Stored items:
*** Begin section ***
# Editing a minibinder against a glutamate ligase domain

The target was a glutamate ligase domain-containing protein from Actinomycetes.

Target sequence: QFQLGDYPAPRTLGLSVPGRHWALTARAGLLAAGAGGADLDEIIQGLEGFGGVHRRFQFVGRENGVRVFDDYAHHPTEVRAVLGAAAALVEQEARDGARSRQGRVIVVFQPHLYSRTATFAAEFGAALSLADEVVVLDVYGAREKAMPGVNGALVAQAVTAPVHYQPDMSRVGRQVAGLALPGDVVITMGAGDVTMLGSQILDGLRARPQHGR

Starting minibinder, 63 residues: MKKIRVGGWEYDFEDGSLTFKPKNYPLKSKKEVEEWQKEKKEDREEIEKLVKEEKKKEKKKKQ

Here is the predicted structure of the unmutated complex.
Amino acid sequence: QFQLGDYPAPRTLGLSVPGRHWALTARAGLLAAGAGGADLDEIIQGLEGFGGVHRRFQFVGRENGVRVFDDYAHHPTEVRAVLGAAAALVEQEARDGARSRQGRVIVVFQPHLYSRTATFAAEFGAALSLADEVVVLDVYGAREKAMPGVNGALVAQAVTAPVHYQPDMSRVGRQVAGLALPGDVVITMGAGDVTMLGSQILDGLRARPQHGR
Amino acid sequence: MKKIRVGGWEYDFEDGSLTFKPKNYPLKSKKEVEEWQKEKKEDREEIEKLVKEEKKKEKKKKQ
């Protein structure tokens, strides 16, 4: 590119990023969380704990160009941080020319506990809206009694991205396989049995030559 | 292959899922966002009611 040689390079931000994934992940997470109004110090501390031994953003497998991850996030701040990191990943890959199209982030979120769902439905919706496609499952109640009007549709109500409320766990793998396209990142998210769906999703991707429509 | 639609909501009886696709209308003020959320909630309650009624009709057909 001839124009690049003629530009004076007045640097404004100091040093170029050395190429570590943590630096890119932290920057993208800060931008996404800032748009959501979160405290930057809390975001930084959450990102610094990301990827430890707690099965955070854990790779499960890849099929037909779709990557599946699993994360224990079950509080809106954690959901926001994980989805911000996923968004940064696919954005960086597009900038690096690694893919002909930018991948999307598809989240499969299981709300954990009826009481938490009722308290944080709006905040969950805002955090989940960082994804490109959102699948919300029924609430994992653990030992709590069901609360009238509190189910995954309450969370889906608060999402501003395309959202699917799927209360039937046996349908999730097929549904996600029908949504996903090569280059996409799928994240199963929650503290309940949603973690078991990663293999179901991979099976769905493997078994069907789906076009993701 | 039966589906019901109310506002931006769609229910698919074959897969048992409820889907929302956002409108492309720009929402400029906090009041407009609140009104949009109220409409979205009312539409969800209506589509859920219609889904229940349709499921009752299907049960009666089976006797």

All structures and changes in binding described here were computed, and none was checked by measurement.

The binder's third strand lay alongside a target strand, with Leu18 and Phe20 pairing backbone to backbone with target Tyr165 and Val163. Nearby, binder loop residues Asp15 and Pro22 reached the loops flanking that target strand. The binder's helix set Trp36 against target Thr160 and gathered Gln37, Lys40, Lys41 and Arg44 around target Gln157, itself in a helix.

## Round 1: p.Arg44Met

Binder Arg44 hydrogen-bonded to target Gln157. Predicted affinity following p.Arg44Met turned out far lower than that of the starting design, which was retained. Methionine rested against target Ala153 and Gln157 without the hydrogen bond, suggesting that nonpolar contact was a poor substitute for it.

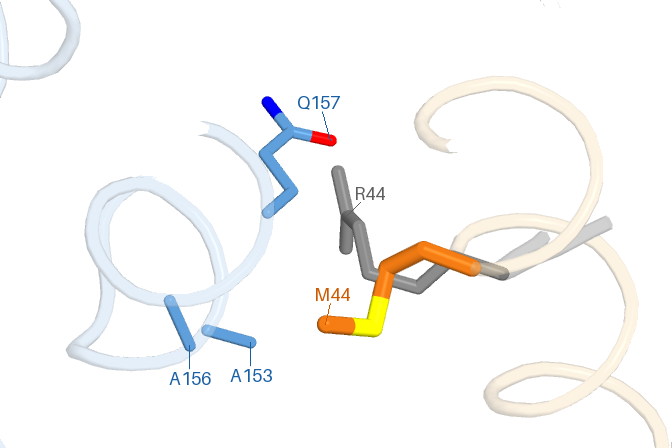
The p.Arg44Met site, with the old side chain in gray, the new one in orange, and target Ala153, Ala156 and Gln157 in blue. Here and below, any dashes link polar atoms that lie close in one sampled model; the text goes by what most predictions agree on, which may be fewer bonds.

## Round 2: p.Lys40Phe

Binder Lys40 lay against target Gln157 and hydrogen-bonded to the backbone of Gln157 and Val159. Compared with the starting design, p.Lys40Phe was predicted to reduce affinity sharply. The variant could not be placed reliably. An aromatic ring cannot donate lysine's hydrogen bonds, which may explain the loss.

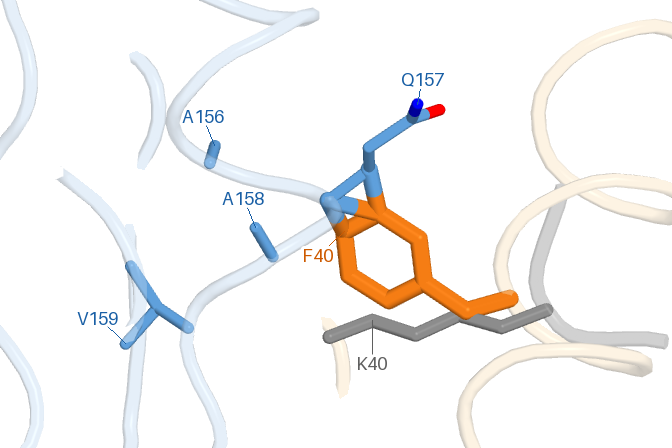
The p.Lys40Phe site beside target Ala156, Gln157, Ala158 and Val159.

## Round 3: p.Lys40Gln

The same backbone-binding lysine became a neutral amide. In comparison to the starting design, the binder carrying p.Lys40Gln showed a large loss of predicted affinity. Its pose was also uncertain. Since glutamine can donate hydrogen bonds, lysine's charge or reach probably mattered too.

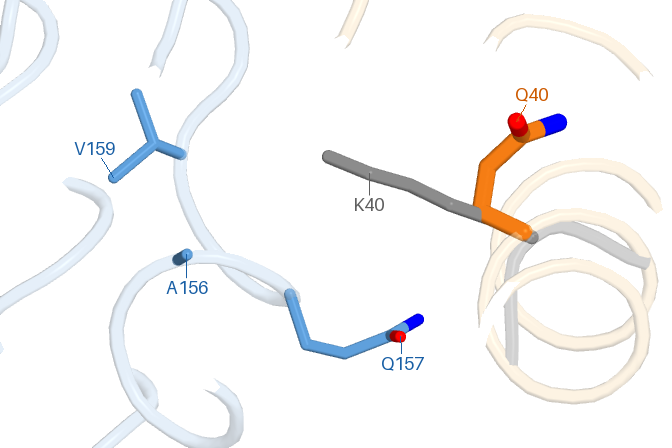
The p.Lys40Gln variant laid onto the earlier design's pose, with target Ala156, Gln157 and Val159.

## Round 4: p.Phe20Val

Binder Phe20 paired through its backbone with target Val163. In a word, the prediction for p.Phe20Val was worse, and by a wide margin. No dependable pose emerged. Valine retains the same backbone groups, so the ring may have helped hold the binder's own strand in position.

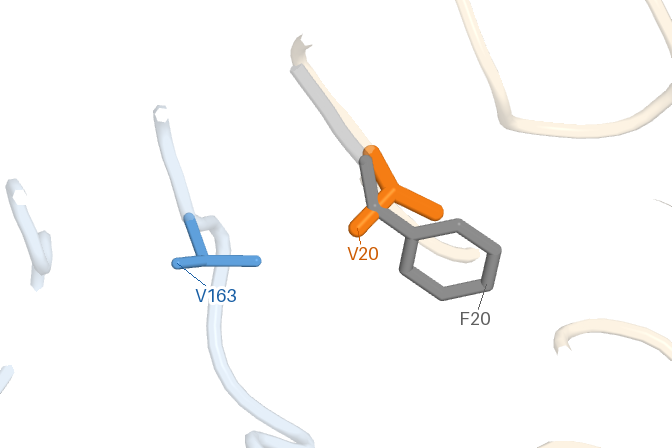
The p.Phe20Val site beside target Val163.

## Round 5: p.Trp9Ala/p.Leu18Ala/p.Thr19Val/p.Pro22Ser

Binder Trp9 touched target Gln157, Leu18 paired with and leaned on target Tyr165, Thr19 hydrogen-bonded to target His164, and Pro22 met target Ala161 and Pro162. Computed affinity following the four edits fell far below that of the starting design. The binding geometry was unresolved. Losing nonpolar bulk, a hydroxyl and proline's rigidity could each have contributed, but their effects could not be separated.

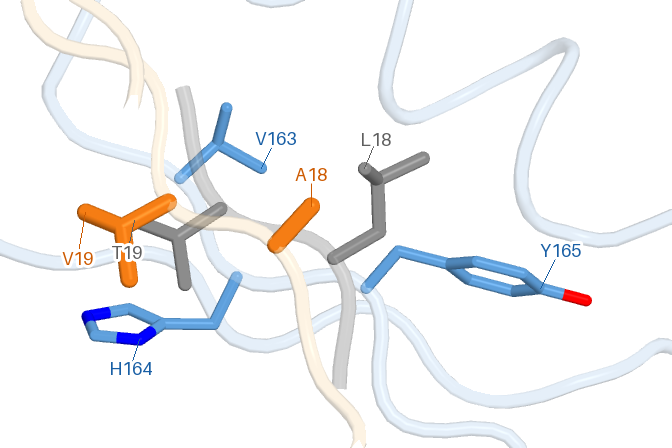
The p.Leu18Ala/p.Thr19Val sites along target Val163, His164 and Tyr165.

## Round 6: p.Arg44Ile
*** End section ***
WHAT IS BEING ASKED — Quote, word for word and nothing more, every line from the line with "Binder Trp9 touched" to the end of the entries, including both ends; skip any pictures.

EXERCISE RESULT —
Binder Trp9 touched target Gln157, Leu18 paired with and leaned on target Tyr165, Thr19 hydrogen-bonded to target His164, and Pro22 met target Ala161 and Pro162. Computed affinity following the four edits fell far below that of the starting design. The binding geometry was unresolved. Losing nonpolar bulk, a hydroxyl and proline's rigidity could each have contributed, but their effects could not be separated.

The p.Leu18Ala/p.Thr19Val sites along target Val163, His164 and Tyr165.

## Round 6: p.Arg44Ile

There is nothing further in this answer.